We wait until things are desperate,
before we reach to someone else for help.
And God help us, if we ever have to be indebted to someone.

But Kenneson makes a rather thought-provoking statement in his book.
He says that healthy human relationships are comprised
of a web of indebtedness to each other.
Being indebted to someone
creates a bond to that person,
a strong reason to stay connected.
When that indebtedness goes both ways,
the relationship is healthy.
And when that mutual debt can just...sit there,
without being paid off immediately,
the bond is strengthened even more.
Kenneson used an illustration,
that if you gave a nice gift to someone you cared about,
and immediately they went out and got a gift of equal value,
and gave it to you, you would wonder why.
It’s an unhealthy sign,
that they are not comfortable being in debt to you,
that they prefer not to be bound
in an ongoing relationship with you.
Someone who pays off all of their relationship debts immediately,
does not know how to receive the gift of kindness,
and probably doesn’t know how to give it either.
But these market-style exchanges of love and kindness,
are the kind our individualistic culture is most comfortable with.
They are the least demanding.
And we eagerly embrace anything that doesn’t jeopardize
our independence, our self-sufficiency, our freedom.
But I would argue that genuine kindness does exactly that.
It jeopardizes our illusion that we are self-sufficient.
It emphasizes that we are bound to each other.

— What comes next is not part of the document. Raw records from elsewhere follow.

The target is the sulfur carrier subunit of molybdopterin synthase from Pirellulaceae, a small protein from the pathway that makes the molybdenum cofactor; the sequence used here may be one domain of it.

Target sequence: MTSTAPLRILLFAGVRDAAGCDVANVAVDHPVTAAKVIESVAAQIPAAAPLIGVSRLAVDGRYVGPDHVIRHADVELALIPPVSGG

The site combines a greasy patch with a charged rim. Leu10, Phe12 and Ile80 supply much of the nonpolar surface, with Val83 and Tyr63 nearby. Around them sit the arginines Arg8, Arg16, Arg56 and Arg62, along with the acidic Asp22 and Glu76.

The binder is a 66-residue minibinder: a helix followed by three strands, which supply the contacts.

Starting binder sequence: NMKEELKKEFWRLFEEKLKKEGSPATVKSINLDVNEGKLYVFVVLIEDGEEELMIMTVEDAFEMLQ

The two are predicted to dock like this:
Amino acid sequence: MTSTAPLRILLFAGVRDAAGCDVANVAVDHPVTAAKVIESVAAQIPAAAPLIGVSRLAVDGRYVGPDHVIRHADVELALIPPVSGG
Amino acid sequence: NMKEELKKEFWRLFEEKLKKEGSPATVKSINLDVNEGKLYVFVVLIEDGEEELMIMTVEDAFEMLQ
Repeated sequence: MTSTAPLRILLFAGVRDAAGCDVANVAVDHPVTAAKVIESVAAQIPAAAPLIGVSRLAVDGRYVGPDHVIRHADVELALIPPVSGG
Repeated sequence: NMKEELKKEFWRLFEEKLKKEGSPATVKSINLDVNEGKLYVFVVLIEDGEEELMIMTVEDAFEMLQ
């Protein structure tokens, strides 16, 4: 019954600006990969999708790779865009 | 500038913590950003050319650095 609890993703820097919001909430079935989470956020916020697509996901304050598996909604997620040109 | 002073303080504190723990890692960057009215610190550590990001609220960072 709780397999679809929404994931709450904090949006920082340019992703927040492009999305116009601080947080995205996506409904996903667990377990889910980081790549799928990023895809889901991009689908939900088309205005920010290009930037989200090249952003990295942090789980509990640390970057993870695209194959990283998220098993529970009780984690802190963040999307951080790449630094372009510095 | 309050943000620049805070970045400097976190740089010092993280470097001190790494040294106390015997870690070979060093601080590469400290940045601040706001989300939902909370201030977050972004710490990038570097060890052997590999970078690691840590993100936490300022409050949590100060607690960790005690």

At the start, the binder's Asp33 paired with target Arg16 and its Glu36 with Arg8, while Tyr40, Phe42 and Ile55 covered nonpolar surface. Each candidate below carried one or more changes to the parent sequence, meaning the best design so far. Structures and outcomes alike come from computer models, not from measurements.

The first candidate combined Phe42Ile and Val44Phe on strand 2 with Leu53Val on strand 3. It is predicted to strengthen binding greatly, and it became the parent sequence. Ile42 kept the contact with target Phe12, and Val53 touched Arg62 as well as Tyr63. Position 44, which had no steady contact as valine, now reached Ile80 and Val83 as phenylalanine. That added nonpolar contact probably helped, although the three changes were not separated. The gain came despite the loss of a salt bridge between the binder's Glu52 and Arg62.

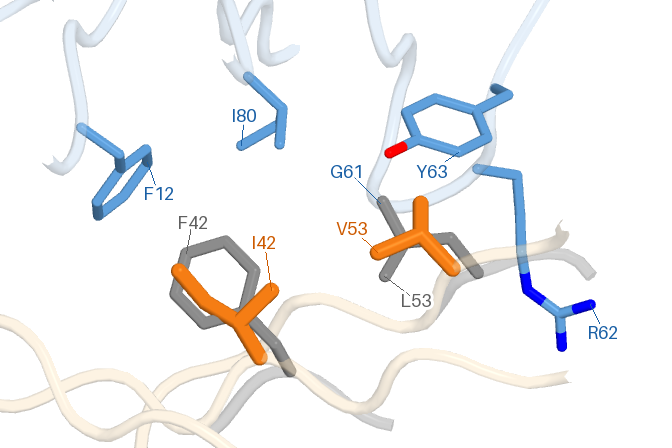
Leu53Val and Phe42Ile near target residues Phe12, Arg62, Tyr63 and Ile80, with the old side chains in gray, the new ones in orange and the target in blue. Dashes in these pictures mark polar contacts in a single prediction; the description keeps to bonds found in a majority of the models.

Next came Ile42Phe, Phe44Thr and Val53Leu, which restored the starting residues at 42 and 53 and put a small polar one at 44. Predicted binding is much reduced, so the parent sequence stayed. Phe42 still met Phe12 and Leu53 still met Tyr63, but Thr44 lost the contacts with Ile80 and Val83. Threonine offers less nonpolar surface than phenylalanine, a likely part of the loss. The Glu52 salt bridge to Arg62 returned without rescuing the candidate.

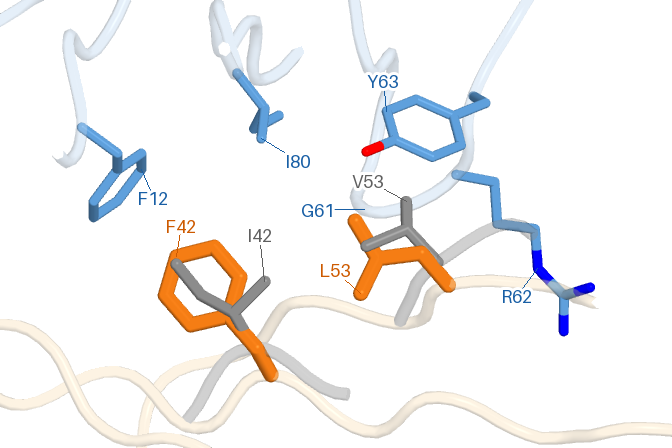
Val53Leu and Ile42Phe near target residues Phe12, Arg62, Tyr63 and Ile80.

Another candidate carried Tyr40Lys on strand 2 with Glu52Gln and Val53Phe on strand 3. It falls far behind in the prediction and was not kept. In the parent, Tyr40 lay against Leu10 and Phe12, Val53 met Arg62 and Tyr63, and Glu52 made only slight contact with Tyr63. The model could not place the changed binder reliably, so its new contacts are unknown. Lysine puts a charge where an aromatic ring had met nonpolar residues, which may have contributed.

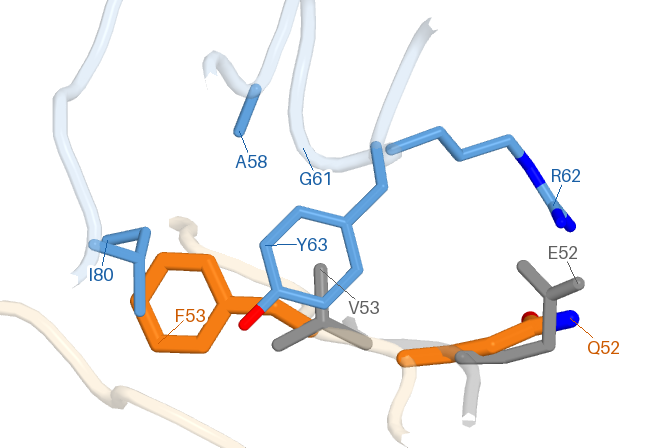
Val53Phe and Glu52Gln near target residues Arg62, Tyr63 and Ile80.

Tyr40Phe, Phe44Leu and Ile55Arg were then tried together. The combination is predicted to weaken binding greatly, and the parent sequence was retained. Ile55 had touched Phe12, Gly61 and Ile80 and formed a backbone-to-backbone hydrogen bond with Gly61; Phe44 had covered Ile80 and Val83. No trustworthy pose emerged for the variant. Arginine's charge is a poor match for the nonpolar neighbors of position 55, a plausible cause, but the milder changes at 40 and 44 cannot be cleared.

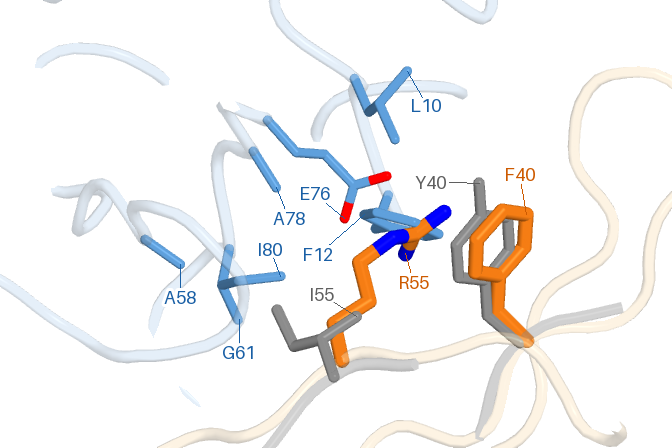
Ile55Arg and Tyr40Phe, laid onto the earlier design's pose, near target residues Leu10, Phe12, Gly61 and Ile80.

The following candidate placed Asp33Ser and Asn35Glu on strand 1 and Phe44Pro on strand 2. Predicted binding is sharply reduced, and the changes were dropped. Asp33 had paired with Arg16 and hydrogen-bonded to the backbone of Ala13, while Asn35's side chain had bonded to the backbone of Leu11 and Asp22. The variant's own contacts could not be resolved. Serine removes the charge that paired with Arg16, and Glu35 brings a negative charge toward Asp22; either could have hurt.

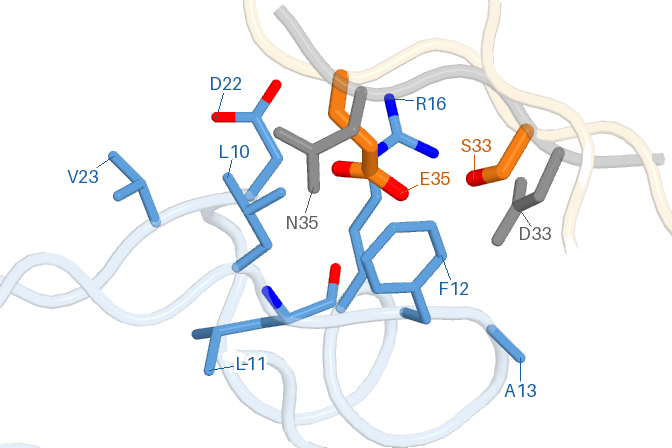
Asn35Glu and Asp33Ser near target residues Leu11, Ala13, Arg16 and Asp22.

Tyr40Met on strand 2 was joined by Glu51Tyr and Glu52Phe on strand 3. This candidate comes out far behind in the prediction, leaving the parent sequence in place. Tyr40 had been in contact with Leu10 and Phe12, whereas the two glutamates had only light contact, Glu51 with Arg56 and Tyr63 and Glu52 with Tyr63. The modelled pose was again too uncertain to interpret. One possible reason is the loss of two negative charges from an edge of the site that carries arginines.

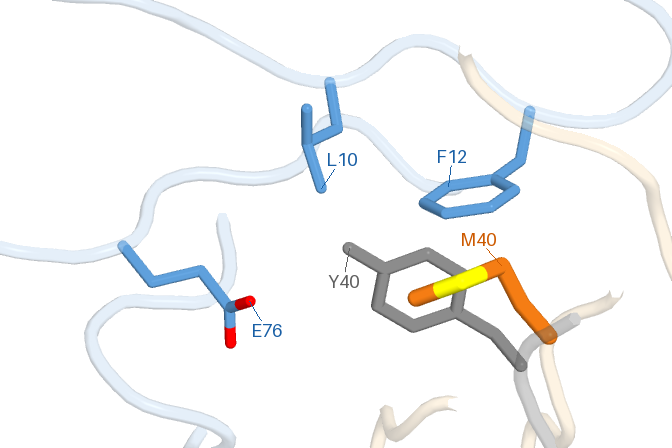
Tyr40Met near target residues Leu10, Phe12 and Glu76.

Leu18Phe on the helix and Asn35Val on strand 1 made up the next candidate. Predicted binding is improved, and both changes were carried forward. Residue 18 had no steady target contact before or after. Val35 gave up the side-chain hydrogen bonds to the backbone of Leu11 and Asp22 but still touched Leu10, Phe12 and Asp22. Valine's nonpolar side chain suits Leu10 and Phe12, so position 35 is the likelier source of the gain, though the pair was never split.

So my challenge to the church this morning is not
that we stop doing kind deeds to strangers.
No, keep that up.
But we need to move beyond...far beyond random acts of kindness.
We need to cultivate the fruit of kindness,
to create the right conditions in our own community of faith,
whereby this fruit of the Spirit can grow and flourish among us.

Maybe one of the best things we can do,
is exactly what we are doing this morning—
worshiping God.
Every day, all day, the world around us is telling us how important it is
to be self-directed and self-sufficient.
So one day a week, for a couple hours,
we get a chance to come to this place and hear a different story.
We hear that it is God who created us, and not we ourselves.
We sing songs of the marvelous grace of Jesus,
by which we are saved.
And if we believe what we sing,
it’s hard to think of ourselves as self-sufficient, isn’t it?
Every Sunday in church we hear a different story.
We are exposed to a different narrative.
I don’t suppose a couple hours once a week
is quite enough to counteract what we hear the rest of the week.
But it’s a start.
And it’s one of many good reasons
to make regular church attendance a priority.
But even better, is to be part of a small community of people of faith
who spend much more time together than just Sunday mornings,
who truly enter into each other’s lives
with self-sacrificing love and kindness,
and help each other internalize the narrative of the Gospel,
so we might stand a fighting chance
of resisting this story our culture feeds us all the time.

And when we do come together to worship,
there is hardly a more powerful ritual
that tells this counter-story of the Gospel of Jesus,
than the ritual of coming to the Lord’s Table.
This table is one that embodies sacrificial love and kindness.
And to partake of the cup and the broken bread
is a powerful antidote to the world’s gospel of self.
It’s an acknowledgment that I desperately need help
from beyond myself.
It’s an act of gratitude to the one who embodied kindness,
even to the death.
It’s an opportunity to not only think about,
but to “taste and see” the goodness of the Lord.